The work was mainly based on the archives of the CHP, which can be found in the Turkish State Archives in Ankara. This part of the State Archives opened up in the late 1990s and early 2000s. These archives contain the correspondence between People’s Houses in the provinces and the center, Ankara, which was trying to direct them. The emergence of these sources allowed new perspectives on the People’s Houses. Scholars who worked on the subject before did not have access to them; their research was limited to state publications or bureaucrats’ memoirs.
In what specific ways did locals participate in changing the activities of the People’s Houses? Could you give a few examples of how this happened on the ground?
There were also a lot of new habits or activities that the People’s Houses were trying to introduce, which local people did not accept. Locals would alter these novelties, without explicitly negating the reforms. This is particularly clear regarding the presence of women in the public space, which the Houses aimed to increase. For example, amateur theaters were supported by the People’s Houses and local women were expected to act in front of the public. But this was not seen as “proper” in most places in Turkey at the time. So many locals who worked at the People’s Houses simply limited the number of people who could enter to watch theater performances. They essentially created a kind of private space of local elites that could not be entered by local people, and in this way safeguarded the “honor” or “proper behavior” of their women. In addition, men would occasionally dress up to play women’s roles in the theaters, even though this was forbidden by the party.

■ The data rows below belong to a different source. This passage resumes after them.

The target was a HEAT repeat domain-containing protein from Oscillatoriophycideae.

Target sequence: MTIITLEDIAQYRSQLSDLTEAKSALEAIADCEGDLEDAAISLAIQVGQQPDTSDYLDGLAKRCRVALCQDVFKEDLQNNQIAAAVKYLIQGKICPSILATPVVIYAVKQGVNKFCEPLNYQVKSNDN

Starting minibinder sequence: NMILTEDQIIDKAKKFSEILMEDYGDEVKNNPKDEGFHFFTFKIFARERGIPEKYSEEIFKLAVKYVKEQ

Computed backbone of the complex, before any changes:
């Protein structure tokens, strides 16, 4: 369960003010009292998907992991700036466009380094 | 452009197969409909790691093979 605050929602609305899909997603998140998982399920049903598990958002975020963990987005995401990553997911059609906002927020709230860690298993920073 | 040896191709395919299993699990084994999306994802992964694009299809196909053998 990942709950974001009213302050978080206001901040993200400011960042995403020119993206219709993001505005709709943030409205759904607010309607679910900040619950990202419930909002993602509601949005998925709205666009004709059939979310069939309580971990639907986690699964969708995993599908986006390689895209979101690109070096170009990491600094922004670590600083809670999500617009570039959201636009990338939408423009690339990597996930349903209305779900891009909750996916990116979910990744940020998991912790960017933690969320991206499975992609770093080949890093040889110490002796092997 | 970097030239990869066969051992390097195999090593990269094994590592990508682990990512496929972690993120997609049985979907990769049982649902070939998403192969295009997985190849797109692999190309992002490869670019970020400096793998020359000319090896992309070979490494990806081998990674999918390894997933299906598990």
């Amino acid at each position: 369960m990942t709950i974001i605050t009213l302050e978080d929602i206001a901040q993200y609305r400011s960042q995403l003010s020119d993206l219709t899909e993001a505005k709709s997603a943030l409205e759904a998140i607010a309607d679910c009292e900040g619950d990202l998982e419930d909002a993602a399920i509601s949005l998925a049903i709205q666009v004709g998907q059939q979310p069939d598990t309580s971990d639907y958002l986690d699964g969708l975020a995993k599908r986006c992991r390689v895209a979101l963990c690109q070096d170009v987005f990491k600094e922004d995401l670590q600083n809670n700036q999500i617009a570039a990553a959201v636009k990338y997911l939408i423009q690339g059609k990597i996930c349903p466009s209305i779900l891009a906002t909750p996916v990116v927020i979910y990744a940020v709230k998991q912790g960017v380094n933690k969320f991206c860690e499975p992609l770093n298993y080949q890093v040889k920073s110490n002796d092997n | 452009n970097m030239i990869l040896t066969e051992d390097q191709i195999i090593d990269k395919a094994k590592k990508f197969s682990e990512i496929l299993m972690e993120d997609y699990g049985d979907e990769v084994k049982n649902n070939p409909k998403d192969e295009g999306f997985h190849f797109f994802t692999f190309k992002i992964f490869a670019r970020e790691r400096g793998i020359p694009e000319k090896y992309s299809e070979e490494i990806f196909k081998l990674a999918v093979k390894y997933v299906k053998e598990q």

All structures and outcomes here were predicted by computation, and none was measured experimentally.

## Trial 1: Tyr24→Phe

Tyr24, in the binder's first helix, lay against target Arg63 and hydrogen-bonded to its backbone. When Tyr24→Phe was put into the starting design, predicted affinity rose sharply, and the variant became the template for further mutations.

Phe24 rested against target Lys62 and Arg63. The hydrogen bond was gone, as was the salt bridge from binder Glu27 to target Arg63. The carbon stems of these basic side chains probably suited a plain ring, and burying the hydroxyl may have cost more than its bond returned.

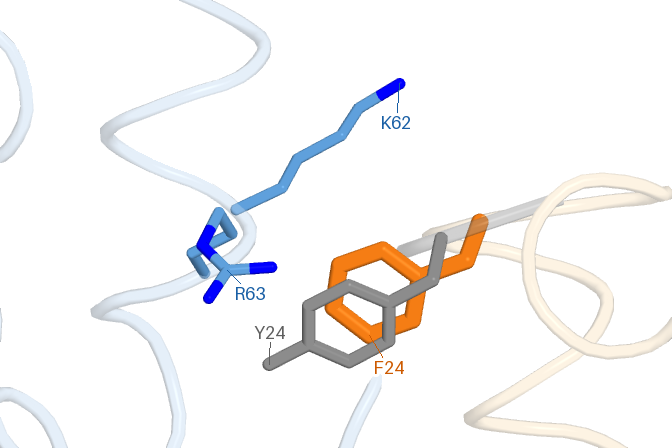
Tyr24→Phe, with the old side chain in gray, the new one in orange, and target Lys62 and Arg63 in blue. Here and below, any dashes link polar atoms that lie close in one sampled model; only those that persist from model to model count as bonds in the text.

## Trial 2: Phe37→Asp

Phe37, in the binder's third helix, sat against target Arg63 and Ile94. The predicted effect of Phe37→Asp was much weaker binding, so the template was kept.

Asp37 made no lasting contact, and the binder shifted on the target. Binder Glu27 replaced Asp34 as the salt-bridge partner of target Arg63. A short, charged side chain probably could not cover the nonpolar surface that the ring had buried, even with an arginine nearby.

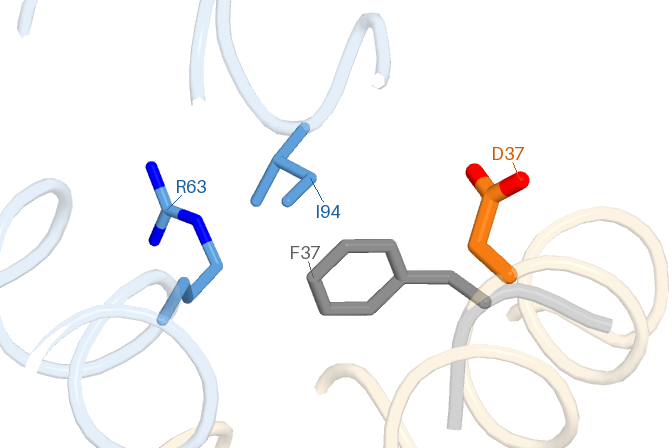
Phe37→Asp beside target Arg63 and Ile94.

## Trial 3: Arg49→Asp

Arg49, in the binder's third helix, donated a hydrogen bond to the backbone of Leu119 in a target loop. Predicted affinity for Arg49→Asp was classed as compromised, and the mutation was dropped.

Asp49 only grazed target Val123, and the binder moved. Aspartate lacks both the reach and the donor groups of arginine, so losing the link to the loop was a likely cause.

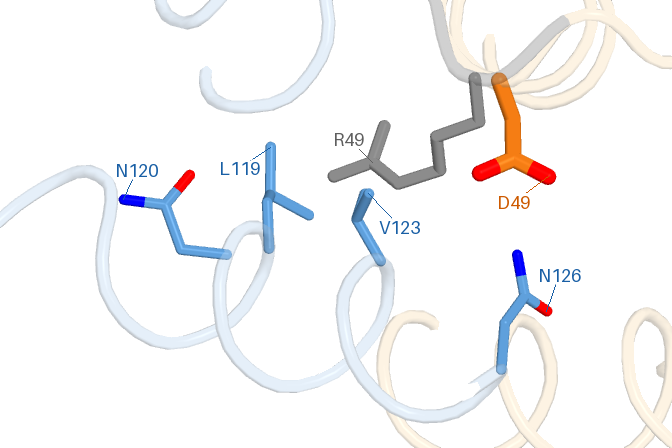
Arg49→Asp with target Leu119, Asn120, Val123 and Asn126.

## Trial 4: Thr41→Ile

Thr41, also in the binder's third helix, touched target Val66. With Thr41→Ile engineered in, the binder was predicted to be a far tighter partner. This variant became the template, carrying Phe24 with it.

The People’s Houses administrators also tried to make women take part in balls where they would dance. But this was also not appreciated by many locals, who disapproved of women and men dancing together in public and found ways to get around it.
But we cannot argue that all such practices were conscious acts of resistance to state policies. The People’s Houses operated in local societies and were directed by local branches of the CHP. These local party branches were manned and controlled by local elites, in combination with bureaucrats and civil servants who were sent to the provinces from the center. So the People’s Houses were enmeshed within the local politics of various places. Local elites competed for senior positions within the Houses, just as they competed for positions in other local power structures like municipalities.
Was there any reaction from the regime to innovations in the application of the People’s Houses? Did state inspectors from Ankara respond negatively? Or did they just not notice?
Of course they noticed. In the beginning they would send communiques to People’s Houses heads reminding them that they must work according to the ideals of the project. For example, the center immediately sensed the innovations in the case of the theaters. But its response was necessarily limited. What could it do in practice?
The fundamental limit of social engineering projects seems to be one of the broader lessons we can draw from the book. That lesson can be applied to a broader context than that of the early Turkish Republic.
There were similar institutions in Greece at the same time, from which we can draw similar conclusions. From 1937 to 1941 a youth organization was established by the dictator at the time, General Ioannis Metaxas. This institution also demonstrated the limits of the state in propagating reforms exactly how it wants in the periphery and the center. Similar to the People’s Housses in Turkey, the way people participated in the activities of this youth organization in Greece actually subverted the idea and aims of the project.
The broader lesson is that in places where the state has limited capacity, the effect of social engineering projects is also limited. Their success is commensurate to the state’s infrastructural ability to impose its aims, and both in Greece and Turkey they were limited in the 1930s.